Any image in the records is to be skipped; everything else should be reproduced exactly.

SUPPLIED MATERIAL —
──────────

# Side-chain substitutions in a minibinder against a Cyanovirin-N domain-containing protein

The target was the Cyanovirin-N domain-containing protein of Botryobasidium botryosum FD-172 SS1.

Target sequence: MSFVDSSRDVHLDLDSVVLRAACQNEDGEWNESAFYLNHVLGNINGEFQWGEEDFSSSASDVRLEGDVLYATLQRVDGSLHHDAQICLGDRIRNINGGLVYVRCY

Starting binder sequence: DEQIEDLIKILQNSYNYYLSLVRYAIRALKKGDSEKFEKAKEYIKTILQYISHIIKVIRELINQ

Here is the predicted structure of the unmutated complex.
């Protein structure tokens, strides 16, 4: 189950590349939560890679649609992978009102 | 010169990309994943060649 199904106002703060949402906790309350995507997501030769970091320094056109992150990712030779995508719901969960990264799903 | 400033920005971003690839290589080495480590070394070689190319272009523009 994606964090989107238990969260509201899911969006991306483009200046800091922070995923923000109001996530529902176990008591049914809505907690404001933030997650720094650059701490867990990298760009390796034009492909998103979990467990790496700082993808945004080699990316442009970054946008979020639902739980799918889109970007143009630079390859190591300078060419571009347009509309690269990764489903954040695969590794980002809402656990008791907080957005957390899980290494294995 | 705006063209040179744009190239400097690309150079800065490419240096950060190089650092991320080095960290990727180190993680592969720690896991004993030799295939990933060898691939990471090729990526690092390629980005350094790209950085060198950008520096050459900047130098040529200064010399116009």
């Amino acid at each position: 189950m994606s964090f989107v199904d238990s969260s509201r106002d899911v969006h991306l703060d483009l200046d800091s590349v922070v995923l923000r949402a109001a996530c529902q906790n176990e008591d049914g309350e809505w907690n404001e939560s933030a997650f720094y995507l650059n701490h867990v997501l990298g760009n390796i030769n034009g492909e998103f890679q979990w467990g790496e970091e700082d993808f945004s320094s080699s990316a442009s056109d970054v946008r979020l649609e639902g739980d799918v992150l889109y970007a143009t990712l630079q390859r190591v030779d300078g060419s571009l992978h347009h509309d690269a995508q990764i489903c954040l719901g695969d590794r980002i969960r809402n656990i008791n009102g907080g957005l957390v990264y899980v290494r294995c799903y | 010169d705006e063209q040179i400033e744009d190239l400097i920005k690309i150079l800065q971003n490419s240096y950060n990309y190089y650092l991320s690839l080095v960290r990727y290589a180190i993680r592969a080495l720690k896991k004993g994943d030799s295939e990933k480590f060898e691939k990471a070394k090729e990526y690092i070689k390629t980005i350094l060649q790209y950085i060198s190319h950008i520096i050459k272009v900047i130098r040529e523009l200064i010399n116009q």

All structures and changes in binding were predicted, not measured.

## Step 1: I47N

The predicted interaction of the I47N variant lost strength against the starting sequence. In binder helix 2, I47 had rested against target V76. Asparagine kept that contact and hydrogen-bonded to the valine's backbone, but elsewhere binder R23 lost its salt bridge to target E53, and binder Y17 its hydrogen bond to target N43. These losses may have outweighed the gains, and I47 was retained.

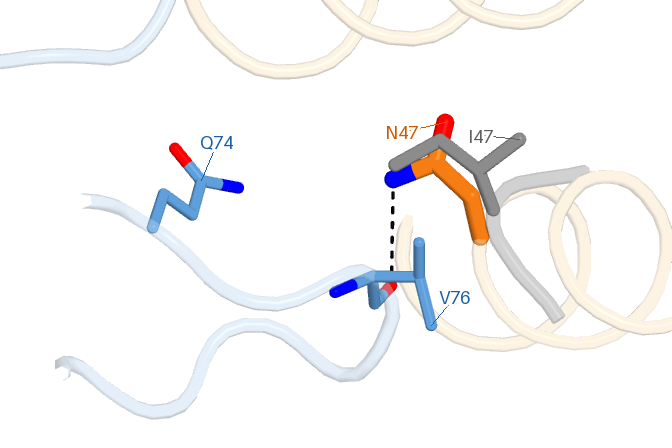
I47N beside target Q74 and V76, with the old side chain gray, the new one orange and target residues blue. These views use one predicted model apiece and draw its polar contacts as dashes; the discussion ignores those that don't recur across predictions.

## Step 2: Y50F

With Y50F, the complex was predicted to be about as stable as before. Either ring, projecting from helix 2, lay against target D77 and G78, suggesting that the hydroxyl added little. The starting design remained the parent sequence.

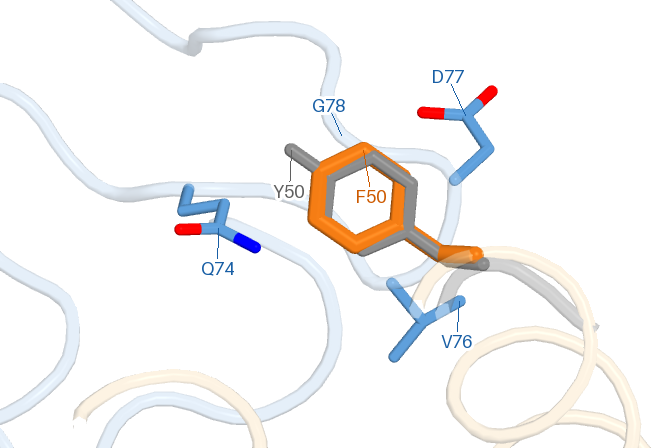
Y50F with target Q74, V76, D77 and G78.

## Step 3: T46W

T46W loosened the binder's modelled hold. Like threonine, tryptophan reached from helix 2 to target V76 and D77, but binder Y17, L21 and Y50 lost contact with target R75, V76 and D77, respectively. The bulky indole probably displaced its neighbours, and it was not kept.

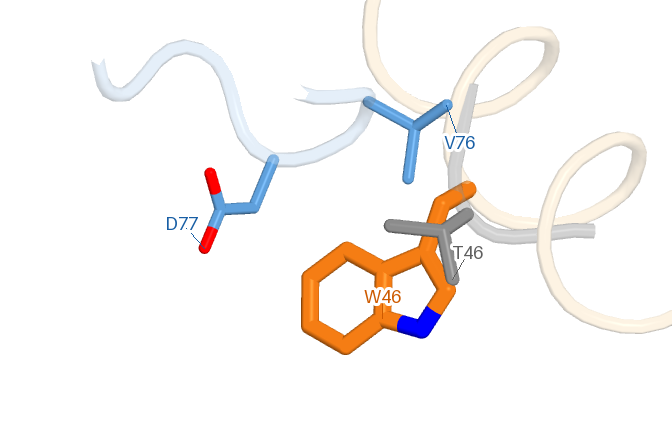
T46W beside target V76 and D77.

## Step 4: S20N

──────────

TASK RESPONSE —
# Side-chain substitutions in a minibinder against a Cyanovirin-N domain-containing protein

The target was the Cyanovirin-N domain-containing protein of Botryobasidium botryosum FD-172 SS1.

Target sequence: MSFVDSSRDVHLDLDSVVLRAACQNEDGEWNESAFYLNHVLGNINGEFQWGEEDFSSSASDVRLEGDVLYATLQRVDGSLHHDAQICLGDRIRNINGGLVYVRCY

Starting binder sequence: DEQIEDLIKILQNSYNYYLSLVRYAIRALKKGDSEKFEKAKEYIKTILQYISHIIKVIRELINQ

Here is the predicted structure of the unmutated complex.
């Protein structure tokens, strides 16, 4: 189950590349939560890679649609992978009102 | 010169990309994943060649 199904106002703060949402906790309350995507997501030769970091320094056109992150990712030779995508719901969960990264799903 | 400033920005971003690839290589080495480590070394070689190319272009523009 994606964090989107238990969260509201899911969006991306483009200046800091922070995923923000109001996530529902176990008591049914809505907690404001933030997650720094650059701490867990990298760009390796034009492909998103979990467990790496700082993808945004080699990316442009970054946008979020639902739980799918889109970007143009630079390859190591300078060419571009347009509309690269990764489903954040695969590794980002809402656990008791907080957005957390899980290494294995 | 705006063209040179744009190239400097690309150079800065490419240096950060190089650092991320080095960290990727180190993680592969720690896991004993030799295939990933060898691939990471090729990526690092390629980005350094790209950085060198950008520096050459900047130098040529200064010399116009």
């Amino acid at each position: 189950m994606s964090f989107v199904d238990s969260s509201r106002d899911v969006h991306l703060d483009l200046d800091s590349v922070v995923l923000r949402a109001a996530c529902q906790n176990e008591d049914g309350e809505w907690n404001e939560s933030a997650f720094y995507l650059n701490h867990v997501l990298g760009n390796i030769n034009g492909e998103f890679q979990w467990g790496e970091e700082d993808f945004s320094s080699s990316a442009s056109d970054v946008r979020l649609e639902g739980d799918v992150l889109y970007a143009t990712l630079q390859r190591v030779d300078g060419s571009l992978h347009h509309d690269a995508q990764i489903c954040l719901g695969d590794r980002i969960r809402n656990i008791n009102g907080g957005l957390v990264y899980v290494r294995c799903y | 010169d705006e063209q040179i400033e744009d190239l400097i920005k690309i150079l800065q971003n490419s240096y950060n990309y190089y650092l991320s690839l080095v960290r990727y290589a180190i993680r592969a080495l720690k896991k004993g994943d030799s295939e990933k480590f060898e691939k990471a070394k090729e990526y690092i070689k390629t980005i350094l060649q790209y950085i060198s190319h950008i520096i050459k272009v900047i130098r040529e523009l200064i010399n116009q």

All structures and changes in binding were predicted, not measured.

## Step 1: I47N

The predicted interaction of the I47N variant lost strength against the starting sequence. In binder helix 2, I47 had rested against target V76. Asparagine kept that contact and hydrogen-bonded to the valine's backbone, but elsewhere binder R23 lost its salt bridge to target E53, and binder Y17 its hydrogen bond to target N43. These losses may have outweighed the gains, and I47 was retained.

I47N beside target Q74 and V76, with the old side chain gray, the new one orange and target residues blue. These views use one predicted model apiece and draw its polar contacts as dashes; the discussion ignores those that don't recur across predictions.

## Step 2: Y50F

With Y50F, the complex was predicted to be about as stable as before. Either ring, projecting from helix 2, lay against target D77 and G78, suggesting that the hydroxyl added little. The starting design remained the parent sequence.

Y50F with target Q74, V76, D77 and G78.

## Step 3: T46W

T46W loosened the binder's modelled hold. Like threonine, tryptophan reached from helix 2 to target V76 and D77, but binder Y17, L21 and Y50 lost contact with target R75, V76 and D77, respectively. The bulky indole probably displaced its neighbours, and it was not kept.

T46W beside target V76 and D77.

## Step 4: S20N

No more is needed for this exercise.